スウェーデンの大手銀行スウェドバンクは3月28日、ビギット・ボネセン最高経営責任者(CEO)を解任したと発表した。スウェドバンクをめぐっては、デンマークのダンスケ銀行による最大2,000億ユーロの資金洗浄疑惑に関与した疑いが浮上し、地元当局や米金融当局が調査を進めている。同行に対する追求が本格化する中、主要株主からボネセン氏の解任を求める声が高まっていた。
スウェーデン公共放送SVTが27日報じたところによると、スウェドバンクは2016年4月、世界の政治家や富豪らによる租税回避の実態が明るみに出た「パナマ文書」に関連し、米ニューヨーク州金融サービス局(DFS)から資金洗浄が疑われる取引をすべて報告するよう要請を受けた。スウェドバンクは特に問題となる取引はなかったと報告したが、DFSは報告内容が不十分だったとして同行に対する調査を開始した。

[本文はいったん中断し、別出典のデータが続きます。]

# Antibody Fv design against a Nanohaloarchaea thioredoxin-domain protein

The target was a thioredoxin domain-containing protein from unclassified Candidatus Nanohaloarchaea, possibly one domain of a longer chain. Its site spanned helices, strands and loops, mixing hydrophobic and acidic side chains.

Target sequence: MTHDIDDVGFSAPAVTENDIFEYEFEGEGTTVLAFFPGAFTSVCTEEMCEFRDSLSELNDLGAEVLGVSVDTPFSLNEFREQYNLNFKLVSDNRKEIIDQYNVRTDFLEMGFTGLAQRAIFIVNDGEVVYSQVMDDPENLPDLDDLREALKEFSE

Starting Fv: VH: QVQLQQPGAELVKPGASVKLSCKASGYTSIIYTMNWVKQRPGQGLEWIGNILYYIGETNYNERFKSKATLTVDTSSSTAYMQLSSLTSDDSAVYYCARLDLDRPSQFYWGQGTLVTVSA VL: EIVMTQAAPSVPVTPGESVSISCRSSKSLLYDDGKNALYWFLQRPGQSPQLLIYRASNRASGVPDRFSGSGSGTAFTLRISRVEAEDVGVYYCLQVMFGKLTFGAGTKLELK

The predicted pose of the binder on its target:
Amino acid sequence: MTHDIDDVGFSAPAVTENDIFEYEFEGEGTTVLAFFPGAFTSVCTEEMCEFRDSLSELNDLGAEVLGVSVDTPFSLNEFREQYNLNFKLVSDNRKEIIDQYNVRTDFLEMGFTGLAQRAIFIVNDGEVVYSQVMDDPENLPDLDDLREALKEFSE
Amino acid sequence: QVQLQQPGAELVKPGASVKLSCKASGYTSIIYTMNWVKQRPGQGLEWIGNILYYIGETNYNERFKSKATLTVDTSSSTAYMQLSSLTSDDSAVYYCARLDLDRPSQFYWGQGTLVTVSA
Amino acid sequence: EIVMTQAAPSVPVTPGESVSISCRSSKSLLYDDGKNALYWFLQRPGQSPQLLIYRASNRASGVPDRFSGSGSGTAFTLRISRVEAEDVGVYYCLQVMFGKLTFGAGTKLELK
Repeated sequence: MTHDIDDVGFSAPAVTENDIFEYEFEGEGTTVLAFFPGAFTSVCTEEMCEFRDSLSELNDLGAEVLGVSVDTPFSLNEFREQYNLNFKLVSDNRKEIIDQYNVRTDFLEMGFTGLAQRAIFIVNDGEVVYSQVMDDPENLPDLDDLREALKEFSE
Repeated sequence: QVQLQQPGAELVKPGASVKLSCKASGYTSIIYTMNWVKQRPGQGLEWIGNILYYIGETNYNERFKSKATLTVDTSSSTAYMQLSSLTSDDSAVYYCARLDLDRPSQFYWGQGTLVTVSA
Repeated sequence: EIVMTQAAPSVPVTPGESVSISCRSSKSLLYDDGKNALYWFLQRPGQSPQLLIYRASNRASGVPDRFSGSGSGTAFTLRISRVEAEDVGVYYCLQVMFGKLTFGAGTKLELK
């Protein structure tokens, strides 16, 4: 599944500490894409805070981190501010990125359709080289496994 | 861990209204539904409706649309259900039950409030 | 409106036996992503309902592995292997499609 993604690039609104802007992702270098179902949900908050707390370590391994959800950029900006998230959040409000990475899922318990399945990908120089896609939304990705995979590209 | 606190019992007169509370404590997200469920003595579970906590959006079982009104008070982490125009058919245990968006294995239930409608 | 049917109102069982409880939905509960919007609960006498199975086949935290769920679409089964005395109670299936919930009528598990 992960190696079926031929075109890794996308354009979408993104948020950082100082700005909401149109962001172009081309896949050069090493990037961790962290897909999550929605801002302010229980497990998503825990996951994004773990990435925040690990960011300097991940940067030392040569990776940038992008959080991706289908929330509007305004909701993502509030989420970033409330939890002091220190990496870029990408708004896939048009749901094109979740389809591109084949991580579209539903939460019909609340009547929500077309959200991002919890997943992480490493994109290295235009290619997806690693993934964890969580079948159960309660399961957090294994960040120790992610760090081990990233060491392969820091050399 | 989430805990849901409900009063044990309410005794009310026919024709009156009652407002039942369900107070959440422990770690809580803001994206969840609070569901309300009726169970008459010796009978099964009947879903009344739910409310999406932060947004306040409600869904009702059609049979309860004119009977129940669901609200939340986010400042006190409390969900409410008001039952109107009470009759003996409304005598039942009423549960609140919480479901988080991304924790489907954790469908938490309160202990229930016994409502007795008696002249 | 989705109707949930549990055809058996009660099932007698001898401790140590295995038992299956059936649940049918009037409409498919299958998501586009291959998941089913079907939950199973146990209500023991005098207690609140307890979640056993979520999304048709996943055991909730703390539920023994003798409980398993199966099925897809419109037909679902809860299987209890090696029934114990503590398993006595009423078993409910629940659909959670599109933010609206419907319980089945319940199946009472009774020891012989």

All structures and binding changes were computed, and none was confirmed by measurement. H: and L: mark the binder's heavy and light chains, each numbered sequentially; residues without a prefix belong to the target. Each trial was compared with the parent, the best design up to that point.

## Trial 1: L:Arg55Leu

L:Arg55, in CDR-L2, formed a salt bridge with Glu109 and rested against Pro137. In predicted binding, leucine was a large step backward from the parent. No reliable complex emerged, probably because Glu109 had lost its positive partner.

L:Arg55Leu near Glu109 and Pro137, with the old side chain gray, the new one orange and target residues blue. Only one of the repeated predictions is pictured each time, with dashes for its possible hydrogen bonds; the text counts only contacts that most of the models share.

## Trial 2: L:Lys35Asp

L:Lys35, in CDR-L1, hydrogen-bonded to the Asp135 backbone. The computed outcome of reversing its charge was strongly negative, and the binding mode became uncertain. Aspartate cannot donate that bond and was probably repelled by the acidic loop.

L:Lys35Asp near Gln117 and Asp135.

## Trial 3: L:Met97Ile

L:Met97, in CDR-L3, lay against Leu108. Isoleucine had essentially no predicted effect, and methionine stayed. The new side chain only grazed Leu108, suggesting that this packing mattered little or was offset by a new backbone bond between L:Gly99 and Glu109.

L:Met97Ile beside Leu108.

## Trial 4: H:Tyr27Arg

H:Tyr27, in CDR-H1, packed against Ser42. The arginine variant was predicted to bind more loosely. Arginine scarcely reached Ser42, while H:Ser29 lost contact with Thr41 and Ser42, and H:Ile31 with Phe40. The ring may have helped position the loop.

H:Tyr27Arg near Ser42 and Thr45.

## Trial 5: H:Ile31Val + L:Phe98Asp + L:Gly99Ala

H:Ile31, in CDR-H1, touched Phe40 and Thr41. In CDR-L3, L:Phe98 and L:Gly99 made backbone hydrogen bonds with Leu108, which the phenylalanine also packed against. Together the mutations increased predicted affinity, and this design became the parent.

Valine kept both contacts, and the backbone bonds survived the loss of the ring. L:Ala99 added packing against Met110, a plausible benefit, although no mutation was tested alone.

SVTが入手した内部資料によると、実際にはパナマの法律事務所モサック・フォンセカと関係のある100社以上が同行を通じて取引を行っていた。ダンスケ銀行による資金洗浄との関連性が疑われるスウェドバンクでの取引額は、10~16年にかけて最大200億ユーロに上ったとされる。スウェドバンクを利用して資金洗浄が疑われる資金移転を行った顧客には、トランプ米大統領の元選対本部長で、脱税などの罪で服役中のポール・マナフォート被告などが含まれているもようだ。
スウェドバンクは声明で「ここ数日の動きを受けて(ボネセン氏解任の)圧力が高まっていた」と説明。アンデシュ・カールソン最高財務責任者(CFO)が暫定CEOに就任し、事態収拾にあたることを明らかにした。